Lines with "orange": pull these out of the listing below.

> [Excerpted records]:
┄┄┄┄┄┄┄┄┄┄┄┄┄┄┄┄┄┄┄┄

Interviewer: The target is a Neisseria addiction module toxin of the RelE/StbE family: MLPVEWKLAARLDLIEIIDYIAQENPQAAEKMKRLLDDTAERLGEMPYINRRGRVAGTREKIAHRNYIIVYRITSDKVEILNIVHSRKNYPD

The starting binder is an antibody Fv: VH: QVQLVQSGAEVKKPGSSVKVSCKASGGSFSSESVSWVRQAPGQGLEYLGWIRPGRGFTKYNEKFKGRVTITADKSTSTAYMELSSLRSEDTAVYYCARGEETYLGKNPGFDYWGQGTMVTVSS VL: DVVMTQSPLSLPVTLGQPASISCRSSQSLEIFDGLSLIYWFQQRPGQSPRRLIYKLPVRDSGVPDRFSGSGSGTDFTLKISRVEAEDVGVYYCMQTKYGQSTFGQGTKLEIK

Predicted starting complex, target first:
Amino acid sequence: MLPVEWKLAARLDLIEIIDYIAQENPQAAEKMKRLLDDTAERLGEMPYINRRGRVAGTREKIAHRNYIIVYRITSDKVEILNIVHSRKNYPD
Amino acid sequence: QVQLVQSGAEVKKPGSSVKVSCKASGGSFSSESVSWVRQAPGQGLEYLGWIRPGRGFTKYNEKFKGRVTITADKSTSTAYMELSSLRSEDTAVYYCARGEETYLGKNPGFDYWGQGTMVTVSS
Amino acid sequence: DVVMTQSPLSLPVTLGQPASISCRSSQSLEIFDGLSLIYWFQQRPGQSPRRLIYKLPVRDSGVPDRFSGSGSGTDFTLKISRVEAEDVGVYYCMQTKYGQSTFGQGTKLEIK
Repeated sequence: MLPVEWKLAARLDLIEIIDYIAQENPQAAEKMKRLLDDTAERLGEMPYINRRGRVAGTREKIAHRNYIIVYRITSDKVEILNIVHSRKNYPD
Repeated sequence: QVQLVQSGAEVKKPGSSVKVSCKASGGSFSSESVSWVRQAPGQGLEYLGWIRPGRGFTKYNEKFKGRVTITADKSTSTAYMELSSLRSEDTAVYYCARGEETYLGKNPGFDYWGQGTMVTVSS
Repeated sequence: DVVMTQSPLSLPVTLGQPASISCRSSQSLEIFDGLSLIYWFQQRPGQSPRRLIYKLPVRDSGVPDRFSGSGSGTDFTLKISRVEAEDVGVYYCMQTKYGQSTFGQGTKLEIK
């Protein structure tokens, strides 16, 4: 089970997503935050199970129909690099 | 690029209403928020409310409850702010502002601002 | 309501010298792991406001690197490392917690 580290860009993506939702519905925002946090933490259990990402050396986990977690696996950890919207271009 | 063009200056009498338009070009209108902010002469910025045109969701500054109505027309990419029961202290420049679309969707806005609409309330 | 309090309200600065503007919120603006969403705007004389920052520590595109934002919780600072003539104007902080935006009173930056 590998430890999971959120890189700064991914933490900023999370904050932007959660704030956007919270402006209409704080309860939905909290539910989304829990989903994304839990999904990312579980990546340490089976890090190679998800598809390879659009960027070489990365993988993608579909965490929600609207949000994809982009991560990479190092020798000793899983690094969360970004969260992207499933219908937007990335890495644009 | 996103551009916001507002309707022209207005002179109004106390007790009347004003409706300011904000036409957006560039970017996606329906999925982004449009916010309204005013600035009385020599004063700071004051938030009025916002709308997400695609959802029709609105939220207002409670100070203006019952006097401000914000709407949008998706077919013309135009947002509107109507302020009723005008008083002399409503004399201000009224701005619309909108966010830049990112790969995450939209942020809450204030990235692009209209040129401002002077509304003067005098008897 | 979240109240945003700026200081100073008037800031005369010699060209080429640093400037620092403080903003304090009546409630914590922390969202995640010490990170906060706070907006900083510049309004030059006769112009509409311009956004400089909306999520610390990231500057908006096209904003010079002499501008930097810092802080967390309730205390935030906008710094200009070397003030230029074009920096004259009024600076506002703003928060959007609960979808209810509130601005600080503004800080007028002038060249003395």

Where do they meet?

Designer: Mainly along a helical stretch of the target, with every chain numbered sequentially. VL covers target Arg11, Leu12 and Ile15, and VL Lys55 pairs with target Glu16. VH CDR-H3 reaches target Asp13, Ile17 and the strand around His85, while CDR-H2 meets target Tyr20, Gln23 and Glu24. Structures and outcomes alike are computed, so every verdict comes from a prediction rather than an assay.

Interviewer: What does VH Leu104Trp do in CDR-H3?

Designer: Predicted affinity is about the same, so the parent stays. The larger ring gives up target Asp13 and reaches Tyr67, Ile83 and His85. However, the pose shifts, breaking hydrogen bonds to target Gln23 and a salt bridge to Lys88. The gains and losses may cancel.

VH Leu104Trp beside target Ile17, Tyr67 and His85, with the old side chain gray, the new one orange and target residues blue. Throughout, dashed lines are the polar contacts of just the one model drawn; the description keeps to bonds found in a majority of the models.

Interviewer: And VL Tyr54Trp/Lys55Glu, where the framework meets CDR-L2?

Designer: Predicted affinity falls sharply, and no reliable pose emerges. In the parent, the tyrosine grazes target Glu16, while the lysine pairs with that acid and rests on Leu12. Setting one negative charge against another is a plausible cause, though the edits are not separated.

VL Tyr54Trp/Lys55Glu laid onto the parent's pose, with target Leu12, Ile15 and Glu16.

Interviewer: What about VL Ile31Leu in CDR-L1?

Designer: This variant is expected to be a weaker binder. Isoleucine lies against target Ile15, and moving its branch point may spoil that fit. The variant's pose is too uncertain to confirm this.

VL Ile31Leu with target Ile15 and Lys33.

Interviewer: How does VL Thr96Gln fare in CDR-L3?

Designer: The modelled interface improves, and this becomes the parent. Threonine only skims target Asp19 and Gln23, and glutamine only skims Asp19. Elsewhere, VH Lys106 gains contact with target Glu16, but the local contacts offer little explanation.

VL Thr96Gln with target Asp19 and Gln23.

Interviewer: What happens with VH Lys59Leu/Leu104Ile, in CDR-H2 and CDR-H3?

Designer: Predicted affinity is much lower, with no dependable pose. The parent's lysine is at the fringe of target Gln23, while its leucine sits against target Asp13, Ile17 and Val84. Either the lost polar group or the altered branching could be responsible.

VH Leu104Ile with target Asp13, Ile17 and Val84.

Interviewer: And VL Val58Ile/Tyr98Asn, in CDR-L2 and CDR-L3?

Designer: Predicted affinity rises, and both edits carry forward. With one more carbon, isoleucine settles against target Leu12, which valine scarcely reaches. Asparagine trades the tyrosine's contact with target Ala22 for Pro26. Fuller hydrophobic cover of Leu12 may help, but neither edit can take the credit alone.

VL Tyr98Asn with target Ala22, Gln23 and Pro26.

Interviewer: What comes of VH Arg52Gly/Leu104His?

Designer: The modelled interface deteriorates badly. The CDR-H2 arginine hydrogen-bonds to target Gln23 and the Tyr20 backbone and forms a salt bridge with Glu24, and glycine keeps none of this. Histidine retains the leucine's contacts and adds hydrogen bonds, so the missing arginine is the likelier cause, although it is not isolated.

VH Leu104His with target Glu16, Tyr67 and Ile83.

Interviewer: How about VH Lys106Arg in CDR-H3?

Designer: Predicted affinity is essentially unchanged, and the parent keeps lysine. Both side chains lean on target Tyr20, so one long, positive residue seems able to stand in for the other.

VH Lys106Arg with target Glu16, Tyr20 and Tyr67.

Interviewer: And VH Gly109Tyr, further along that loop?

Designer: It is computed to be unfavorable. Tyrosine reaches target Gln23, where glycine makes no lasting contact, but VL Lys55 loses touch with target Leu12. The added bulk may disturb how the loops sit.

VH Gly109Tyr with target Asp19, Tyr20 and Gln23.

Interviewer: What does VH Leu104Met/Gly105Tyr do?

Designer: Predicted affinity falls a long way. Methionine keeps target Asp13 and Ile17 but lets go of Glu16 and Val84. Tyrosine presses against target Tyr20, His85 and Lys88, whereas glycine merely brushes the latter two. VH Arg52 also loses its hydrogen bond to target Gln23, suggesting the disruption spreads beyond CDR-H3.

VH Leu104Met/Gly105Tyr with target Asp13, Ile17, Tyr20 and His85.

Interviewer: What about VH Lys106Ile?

┄┄┄┄┄┄┄┄┄┄┄┄┄┄┄┄┄┄┄┄

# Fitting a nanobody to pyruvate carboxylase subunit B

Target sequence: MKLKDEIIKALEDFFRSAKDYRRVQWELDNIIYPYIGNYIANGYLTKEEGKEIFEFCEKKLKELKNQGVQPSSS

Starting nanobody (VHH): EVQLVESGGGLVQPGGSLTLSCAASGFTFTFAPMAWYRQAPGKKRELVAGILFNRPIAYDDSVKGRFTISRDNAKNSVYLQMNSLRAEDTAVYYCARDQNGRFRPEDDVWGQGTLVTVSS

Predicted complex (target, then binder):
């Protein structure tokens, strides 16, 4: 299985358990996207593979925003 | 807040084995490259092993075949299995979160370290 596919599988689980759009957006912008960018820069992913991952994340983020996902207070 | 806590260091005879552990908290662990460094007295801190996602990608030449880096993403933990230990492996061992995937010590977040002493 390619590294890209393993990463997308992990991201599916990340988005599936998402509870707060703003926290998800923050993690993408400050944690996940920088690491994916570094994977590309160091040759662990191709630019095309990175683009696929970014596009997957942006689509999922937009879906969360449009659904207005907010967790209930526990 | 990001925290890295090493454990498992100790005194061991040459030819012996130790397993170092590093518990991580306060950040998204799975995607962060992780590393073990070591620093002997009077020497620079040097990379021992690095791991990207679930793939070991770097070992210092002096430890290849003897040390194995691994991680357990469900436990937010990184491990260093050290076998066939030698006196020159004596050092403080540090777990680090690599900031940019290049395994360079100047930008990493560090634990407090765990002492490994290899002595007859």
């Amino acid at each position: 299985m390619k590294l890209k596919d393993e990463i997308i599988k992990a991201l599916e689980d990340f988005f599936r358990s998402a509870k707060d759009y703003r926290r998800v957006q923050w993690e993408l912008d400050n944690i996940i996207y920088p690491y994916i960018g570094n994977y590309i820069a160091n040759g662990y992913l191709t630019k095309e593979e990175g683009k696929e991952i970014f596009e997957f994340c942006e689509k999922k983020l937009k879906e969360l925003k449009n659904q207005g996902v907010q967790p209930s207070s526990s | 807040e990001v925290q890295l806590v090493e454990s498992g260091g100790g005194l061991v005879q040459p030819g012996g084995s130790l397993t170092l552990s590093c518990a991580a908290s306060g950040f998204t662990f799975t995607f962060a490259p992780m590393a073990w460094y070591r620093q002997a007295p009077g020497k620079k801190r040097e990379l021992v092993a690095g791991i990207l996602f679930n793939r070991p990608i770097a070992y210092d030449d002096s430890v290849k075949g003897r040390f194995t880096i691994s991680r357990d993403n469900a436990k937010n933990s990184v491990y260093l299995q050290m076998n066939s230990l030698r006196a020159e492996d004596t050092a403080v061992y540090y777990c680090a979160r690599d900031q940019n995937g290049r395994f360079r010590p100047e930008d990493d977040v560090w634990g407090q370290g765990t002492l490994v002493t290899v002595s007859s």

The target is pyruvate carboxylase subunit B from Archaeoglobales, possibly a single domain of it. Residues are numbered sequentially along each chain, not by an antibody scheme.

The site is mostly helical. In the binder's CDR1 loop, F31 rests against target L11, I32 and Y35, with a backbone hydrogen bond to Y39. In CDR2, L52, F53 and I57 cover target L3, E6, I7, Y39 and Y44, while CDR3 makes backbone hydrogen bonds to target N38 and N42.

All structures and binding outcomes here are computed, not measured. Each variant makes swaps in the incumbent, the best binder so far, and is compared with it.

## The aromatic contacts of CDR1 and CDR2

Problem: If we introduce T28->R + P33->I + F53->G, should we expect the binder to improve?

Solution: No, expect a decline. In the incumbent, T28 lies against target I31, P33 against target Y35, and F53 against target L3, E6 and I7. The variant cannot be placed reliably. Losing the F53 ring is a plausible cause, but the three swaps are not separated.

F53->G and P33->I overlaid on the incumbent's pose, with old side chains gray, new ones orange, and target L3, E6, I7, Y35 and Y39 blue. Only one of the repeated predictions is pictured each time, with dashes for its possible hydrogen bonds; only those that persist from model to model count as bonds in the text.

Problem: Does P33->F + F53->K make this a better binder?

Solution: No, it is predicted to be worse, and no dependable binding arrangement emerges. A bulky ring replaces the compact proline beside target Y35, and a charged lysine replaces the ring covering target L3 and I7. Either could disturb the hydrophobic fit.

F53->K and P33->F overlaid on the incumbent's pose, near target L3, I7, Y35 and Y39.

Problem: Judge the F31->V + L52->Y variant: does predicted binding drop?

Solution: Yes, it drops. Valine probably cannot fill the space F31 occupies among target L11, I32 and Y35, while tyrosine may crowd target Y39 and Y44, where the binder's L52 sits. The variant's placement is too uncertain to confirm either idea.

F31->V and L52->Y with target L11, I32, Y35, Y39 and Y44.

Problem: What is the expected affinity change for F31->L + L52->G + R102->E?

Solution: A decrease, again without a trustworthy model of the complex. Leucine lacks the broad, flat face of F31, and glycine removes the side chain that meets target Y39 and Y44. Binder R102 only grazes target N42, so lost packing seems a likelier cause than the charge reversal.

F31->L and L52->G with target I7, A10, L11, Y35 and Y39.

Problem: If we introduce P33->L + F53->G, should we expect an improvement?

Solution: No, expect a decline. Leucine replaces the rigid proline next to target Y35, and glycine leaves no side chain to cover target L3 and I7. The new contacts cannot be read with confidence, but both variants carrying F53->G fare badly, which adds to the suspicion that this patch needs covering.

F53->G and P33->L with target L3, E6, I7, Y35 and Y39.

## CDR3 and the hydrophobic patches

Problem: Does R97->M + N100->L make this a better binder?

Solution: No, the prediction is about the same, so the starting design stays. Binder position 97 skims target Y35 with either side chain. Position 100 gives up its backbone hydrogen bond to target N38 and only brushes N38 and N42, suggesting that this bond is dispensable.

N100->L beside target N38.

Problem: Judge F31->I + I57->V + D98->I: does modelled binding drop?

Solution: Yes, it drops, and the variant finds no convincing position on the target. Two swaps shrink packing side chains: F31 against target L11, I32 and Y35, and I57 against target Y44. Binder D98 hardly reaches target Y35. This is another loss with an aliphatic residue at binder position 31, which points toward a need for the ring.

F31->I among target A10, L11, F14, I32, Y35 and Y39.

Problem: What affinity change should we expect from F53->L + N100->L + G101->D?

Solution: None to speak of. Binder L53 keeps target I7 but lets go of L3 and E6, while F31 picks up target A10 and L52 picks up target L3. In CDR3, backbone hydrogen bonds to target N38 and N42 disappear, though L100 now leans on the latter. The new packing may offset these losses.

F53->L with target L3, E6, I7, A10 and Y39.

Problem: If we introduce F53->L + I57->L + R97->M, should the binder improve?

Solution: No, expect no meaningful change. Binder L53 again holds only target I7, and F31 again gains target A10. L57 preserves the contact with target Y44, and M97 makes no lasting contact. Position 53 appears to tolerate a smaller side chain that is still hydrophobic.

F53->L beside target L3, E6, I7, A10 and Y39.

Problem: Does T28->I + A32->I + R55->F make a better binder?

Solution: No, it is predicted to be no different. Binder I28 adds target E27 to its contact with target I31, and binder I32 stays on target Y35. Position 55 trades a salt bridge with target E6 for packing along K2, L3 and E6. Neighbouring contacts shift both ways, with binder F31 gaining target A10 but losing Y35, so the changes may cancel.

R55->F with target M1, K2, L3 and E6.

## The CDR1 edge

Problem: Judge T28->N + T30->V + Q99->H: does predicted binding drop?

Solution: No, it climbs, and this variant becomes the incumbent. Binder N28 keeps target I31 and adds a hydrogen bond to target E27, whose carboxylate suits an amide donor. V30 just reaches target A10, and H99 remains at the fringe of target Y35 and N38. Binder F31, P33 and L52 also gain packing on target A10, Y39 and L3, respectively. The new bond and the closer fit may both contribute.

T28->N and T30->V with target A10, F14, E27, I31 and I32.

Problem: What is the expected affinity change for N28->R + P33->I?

┄┄┄┄┄┄┄┄┄┄┄┄┄┄┄┄┄┄┄┄

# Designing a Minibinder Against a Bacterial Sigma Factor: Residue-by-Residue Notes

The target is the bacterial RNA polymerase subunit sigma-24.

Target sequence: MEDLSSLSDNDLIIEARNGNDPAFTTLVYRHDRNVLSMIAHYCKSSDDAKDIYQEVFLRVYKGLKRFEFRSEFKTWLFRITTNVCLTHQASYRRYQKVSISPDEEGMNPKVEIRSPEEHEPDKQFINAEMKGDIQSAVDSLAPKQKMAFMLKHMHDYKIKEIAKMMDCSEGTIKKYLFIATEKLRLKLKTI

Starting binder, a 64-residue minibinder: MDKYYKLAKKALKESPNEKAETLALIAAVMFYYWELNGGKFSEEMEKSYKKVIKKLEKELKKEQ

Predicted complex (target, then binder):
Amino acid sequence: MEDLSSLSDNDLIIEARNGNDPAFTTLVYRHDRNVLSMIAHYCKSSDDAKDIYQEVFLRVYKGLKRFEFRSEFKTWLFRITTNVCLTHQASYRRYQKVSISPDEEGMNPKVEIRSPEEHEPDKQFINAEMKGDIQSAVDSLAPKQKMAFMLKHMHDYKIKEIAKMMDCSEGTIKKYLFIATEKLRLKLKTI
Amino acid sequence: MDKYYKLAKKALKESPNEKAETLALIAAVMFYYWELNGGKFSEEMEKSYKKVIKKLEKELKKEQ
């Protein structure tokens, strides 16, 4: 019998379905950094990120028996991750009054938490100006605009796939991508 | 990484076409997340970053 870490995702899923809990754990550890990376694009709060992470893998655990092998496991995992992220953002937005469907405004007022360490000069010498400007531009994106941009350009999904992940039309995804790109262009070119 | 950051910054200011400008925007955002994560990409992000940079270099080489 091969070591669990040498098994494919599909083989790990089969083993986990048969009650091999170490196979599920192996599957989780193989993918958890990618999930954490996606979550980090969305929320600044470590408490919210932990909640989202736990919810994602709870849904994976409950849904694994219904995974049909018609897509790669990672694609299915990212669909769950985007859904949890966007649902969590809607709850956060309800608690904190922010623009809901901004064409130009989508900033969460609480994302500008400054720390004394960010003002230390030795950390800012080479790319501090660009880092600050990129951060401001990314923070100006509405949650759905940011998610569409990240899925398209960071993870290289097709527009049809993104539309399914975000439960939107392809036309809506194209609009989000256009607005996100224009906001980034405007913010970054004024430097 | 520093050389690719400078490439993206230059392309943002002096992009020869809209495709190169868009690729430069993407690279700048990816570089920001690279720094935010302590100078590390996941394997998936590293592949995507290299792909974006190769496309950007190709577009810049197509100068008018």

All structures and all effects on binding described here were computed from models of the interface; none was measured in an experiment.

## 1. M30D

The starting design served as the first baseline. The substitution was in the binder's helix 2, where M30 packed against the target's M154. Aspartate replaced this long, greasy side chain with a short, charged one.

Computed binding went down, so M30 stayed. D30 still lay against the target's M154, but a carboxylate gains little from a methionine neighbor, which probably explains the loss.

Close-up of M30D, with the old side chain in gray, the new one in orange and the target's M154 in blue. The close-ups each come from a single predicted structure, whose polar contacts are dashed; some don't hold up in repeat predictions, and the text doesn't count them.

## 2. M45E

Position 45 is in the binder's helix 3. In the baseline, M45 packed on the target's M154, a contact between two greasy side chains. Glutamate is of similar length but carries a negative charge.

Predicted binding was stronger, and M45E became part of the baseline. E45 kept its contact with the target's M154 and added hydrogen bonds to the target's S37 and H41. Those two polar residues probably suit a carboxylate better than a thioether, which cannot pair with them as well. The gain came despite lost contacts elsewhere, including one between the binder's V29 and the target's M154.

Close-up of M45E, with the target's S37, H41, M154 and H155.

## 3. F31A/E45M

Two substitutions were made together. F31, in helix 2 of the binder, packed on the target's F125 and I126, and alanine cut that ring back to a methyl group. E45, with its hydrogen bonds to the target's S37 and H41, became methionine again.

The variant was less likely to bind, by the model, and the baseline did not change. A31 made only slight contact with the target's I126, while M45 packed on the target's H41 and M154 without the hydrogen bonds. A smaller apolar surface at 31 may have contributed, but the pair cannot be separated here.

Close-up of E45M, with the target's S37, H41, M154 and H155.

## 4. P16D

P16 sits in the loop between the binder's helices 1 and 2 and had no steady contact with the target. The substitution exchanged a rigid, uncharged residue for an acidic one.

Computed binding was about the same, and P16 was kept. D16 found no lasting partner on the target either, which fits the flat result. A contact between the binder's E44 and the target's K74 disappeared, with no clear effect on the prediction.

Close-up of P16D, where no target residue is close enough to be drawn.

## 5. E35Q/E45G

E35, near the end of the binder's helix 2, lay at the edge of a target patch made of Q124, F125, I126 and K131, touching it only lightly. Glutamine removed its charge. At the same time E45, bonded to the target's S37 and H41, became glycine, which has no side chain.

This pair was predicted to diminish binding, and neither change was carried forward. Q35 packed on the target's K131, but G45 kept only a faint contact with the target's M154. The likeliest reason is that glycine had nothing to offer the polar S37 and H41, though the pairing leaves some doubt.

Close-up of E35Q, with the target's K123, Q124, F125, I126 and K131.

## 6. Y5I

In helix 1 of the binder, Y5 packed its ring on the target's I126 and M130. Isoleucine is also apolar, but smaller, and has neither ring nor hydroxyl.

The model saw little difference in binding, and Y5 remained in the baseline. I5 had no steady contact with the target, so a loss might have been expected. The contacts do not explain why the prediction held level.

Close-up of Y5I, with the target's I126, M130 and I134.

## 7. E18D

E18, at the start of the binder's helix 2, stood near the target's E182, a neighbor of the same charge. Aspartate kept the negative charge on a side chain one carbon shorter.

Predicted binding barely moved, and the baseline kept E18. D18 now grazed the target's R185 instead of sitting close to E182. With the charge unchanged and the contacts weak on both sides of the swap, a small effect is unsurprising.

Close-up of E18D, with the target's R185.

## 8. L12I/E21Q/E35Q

┄┄┄┄┄┄┄┄┄┄┄┄┄┄┄┄┄┄┄┄

> [Task solution]:
VH Leu104Trp beside target Ile17, Tyr67 and His85, with the old side chain gray, the new one orange and target residues blue. Throughout, dashed lines are the polar contacts of just the one model drawn; the description keeps to bonds found in a majority of the models.
F53->G and P33->I overlaid on the incumbent's pose, with old side chains gray, new ones orange, and target L3, E6, I7, Y35 and Y39 blue. Only one of the repeated predictions is pictured each time, with dashes for its possible hydrogen bonds; only those that persist from model to model count as bonds in the text.
Close-up of M30D, with the old side chain in gray, the new one in orange and the target's M154 in blue. The close-ups each come from a single predicted structure, whose polar contacts are dashed; some don't hold up in repeat predictions, and the text doesn't count them.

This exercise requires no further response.